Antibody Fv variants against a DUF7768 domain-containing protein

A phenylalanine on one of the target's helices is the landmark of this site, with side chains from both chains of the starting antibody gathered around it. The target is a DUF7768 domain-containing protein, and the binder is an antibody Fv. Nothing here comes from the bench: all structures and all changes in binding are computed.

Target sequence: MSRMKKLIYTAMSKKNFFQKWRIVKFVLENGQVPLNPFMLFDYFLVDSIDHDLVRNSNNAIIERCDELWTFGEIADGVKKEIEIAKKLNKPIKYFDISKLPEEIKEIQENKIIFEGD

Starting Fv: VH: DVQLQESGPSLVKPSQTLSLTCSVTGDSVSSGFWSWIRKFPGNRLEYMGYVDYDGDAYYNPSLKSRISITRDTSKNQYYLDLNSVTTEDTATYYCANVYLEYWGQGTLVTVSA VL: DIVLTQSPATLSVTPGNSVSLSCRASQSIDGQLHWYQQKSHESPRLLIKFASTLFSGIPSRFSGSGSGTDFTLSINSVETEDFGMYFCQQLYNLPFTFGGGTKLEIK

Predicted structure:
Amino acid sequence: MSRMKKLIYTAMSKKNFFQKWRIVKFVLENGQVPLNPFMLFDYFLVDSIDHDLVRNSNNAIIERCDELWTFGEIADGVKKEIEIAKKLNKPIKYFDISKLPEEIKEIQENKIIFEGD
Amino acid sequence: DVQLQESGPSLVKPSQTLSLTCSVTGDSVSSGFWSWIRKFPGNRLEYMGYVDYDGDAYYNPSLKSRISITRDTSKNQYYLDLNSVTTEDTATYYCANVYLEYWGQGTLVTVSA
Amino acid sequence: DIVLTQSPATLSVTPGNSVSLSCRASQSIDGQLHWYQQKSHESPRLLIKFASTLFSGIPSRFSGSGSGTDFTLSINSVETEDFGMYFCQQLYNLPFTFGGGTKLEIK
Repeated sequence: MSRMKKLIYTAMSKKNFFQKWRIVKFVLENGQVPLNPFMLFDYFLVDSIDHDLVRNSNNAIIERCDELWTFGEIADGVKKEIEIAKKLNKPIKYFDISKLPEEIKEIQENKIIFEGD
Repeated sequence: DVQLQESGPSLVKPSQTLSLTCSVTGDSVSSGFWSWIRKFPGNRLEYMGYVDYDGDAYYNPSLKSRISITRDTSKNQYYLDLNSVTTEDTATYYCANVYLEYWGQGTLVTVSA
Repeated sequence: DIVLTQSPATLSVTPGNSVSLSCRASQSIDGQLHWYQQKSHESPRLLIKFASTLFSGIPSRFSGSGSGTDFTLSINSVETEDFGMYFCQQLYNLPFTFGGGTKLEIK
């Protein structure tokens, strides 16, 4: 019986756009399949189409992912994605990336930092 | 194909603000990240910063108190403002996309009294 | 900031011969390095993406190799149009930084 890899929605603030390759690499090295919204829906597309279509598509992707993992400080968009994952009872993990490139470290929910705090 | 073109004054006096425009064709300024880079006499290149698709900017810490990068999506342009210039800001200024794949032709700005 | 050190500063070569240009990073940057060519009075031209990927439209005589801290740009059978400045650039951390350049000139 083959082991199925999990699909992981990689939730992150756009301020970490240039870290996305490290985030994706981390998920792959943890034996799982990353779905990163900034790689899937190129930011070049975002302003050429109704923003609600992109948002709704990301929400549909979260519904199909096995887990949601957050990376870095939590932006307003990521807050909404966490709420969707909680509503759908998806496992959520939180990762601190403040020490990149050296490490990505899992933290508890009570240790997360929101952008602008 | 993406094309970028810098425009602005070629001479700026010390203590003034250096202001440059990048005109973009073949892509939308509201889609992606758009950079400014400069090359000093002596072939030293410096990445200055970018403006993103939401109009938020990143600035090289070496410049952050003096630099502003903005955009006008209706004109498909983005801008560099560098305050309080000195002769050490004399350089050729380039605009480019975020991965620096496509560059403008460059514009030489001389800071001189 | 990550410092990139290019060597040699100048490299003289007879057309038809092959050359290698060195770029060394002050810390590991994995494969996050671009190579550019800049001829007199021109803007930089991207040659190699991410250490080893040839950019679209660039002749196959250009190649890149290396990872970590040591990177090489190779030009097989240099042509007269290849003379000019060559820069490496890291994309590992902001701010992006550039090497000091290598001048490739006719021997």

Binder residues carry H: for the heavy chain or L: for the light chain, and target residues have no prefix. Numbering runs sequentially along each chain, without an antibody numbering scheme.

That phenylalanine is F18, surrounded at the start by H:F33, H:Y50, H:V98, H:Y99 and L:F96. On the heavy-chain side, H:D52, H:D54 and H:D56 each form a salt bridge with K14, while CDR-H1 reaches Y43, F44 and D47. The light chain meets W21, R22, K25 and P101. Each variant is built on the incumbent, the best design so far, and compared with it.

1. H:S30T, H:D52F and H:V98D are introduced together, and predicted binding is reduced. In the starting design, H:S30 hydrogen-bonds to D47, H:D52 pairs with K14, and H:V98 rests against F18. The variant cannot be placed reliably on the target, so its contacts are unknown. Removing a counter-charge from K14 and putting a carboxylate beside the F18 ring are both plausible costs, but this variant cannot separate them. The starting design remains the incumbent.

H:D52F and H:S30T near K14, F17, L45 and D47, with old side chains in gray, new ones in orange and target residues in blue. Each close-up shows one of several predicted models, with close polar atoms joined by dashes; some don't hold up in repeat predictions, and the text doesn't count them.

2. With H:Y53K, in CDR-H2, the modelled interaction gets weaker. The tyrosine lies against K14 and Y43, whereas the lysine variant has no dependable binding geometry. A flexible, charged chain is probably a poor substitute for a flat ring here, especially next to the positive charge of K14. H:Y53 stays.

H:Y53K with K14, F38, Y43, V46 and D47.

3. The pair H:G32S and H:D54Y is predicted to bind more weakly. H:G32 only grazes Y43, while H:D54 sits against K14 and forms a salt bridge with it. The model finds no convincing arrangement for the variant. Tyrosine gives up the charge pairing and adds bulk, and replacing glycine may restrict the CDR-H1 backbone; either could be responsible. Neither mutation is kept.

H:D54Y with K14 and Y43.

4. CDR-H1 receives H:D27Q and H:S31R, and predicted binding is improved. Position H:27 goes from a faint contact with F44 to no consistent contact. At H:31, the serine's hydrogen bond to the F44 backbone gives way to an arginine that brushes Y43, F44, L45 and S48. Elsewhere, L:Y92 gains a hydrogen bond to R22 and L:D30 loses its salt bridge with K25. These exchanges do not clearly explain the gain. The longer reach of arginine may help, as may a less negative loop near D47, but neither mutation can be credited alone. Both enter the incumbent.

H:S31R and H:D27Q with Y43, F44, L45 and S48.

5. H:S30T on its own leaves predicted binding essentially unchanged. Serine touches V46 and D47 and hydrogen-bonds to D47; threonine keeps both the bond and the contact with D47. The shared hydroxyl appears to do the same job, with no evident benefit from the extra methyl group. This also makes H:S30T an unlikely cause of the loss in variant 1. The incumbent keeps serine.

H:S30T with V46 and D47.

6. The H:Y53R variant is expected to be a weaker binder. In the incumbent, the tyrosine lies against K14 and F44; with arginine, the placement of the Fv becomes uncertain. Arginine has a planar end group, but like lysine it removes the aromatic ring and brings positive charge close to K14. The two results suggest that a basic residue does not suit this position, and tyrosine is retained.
########################################
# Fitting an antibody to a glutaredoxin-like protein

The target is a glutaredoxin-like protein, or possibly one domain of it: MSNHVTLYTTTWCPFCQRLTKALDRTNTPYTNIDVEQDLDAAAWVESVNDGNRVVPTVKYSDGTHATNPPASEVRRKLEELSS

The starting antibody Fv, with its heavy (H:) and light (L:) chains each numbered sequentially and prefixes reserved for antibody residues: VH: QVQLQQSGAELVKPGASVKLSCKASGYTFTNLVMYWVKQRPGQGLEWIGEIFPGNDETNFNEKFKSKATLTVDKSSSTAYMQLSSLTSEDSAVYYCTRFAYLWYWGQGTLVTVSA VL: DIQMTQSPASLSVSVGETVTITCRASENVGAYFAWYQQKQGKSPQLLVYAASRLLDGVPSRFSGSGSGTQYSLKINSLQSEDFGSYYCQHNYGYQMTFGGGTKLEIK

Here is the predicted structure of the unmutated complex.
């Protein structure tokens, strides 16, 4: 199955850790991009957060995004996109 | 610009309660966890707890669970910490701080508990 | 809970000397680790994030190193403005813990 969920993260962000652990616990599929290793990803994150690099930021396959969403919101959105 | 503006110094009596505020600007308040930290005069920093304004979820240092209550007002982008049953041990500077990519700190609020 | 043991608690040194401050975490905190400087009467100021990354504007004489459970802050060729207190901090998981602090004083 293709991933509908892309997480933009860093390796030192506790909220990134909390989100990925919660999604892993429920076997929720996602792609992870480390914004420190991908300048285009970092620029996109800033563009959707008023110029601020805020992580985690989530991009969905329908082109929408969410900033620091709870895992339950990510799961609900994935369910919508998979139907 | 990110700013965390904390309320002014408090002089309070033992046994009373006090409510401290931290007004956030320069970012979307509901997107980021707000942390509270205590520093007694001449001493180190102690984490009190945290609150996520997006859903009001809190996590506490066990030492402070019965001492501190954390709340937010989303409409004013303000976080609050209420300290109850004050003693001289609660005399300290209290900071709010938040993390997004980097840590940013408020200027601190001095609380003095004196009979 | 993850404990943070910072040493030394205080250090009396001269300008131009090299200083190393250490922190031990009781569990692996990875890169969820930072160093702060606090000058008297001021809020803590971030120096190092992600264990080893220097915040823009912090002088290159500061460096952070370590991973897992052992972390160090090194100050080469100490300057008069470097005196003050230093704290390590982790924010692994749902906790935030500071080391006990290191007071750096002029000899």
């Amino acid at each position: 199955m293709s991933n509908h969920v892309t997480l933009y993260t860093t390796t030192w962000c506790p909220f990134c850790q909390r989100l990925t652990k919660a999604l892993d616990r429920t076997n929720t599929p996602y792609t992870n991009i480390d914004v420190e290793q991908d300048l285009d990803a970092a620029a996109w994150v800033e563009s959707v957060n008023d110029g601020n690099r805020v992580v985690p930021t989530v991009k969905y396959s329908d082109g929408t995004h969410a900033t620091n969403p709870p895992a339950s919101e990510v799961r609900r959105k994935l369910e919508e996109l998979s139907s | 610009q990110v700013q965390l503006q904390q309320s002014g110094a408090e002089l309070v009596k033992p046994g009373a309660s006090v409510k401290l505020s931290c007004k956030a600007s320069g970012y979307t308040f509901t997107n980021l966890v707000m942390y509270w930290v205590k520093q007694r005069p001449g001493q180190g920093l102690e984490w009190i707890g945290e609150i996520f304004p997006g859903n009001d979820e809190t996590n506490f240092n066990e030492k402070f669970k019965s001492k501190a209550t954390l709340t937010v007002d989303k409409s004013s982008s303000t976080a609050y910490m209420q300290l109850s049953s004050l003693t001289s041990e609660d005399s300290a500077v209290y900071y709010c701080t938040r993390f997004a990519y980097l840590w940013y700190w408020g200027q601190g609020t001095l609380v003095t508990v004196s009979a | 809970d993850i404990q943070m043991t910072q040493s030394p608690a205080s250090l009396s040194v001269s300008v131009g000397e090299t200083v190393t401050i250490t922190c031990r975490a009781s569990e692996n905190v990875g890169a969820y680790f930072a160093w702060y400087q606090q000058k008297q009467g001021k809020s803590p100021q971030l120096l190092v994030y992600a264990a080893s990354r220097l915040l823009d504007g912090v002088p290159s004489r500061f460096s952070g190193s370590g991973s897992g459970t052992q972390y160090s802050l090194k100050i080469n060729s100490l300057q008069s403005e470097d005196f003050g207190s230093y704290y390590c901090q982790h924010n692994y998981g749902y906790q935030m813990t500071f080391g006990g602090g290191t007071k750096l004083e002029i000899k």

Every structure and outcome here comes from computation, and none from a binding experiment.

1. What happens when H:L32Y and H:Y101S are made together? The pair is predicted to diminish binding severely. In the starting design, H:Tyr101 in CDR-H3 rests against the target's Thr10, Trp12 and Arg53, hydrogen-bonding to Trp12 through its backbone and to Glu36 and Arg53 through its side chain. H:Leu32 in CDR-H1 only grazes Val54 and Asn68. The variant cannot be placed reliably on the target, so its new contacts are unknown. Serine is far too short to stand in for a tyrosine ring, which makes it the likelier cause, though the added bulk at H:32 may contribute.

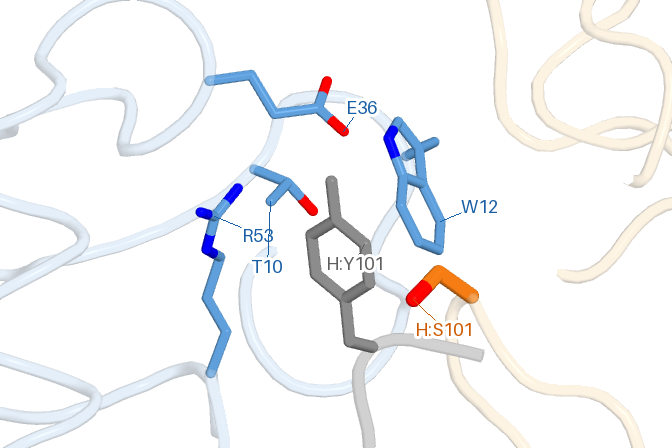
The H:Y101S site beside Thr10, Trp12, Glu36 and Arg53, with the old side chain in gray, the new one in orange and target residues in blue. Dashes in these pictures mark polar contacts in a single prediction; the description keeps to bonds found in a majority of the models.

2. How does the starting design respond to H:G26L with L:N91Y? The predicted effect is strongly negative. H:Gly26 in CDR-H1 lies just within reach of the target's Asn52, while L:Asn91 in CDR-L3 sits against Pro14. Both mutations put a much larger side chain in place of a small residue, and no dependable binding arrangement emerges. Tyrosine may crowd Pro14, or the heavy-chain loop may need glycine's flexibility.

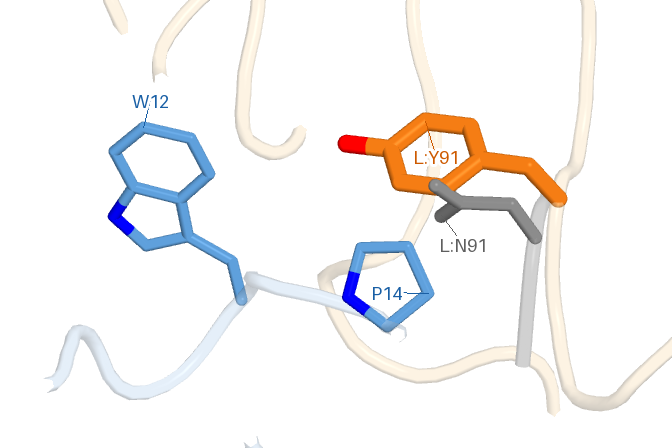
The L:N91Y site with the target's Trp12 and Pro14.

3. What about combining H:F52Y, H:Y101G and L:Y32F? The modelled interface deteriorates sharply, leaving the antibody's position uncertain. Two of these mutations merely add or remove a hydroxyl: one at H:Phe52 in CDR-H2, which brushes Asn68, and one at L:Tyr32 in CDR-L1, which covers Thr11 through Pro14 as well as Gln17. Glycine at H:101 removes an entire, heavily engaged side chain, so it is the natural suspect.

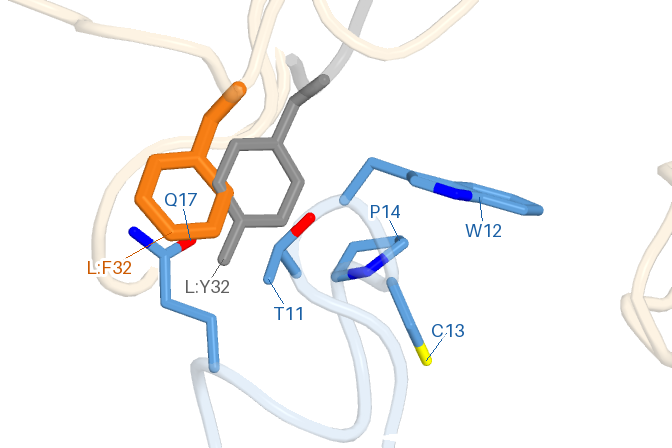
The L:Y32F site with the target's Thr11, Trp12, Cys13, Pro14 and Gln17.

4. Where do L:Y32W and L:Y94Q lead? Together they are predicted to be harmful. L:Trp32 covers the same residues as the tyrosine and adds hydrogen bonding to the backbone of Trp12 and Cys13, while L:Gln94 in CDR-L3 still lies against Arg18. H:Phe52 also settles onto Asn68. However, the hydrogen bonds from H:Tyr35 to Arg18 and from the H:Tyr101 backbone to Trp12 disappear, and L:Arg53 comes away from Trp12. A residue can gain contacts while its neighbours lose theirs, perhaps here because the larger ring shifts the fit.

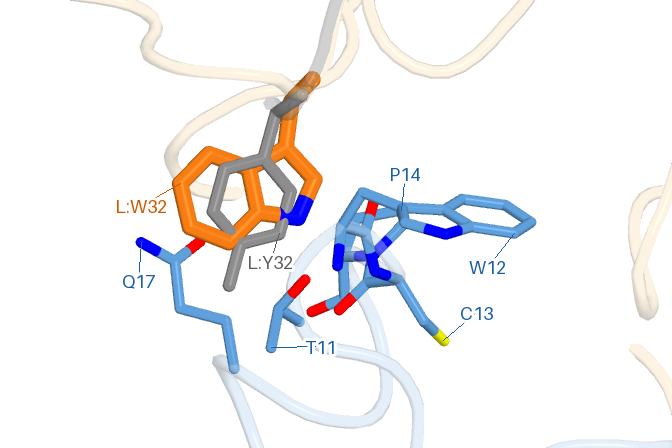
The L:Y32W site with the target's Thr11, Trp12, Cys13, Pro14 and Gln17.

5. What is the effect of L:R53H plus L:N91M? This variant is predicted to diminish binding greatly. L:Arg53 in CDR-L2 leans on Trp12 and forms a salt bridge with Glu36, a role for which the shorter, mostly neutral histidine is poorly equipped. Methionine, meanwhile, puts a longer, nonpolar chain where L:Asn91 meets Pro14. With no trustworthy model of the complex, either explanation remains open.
########################################
▶ [About this exercise]: Your task for the entries above: copy exactly the span starting with the line with "The starting antibody Fv, with" and going on through the line with "Here is the", both lines included, and nothing else.

▶ [Solution]:
The starting antibody Fv, with its heavy (H:) and light (L:) chains each numbered sequentially and prefixes reserved for antibody residues: VH: QVQLQQSGAELVKPGASVKLSCKASGYTFTNLVMYWVKQRPGQGLEWIGEIFPGNDETNFNEKFKSKATLTVDKSSSTAYMQLSSLTSEDSAVYYCTRFAYLWYWGQGTLVTVSA VL: DIQMTQSPASLSVSVGETVTITCRASENVGAYFAWYQQKQGKSPQLLVYAASRLLDGVPSRFSGSGSGTQYSLKINSLQSEDFGSYYCQHNYGYQMTFGGGTKLEIK

Here is the predicted structure of the unmutated complex.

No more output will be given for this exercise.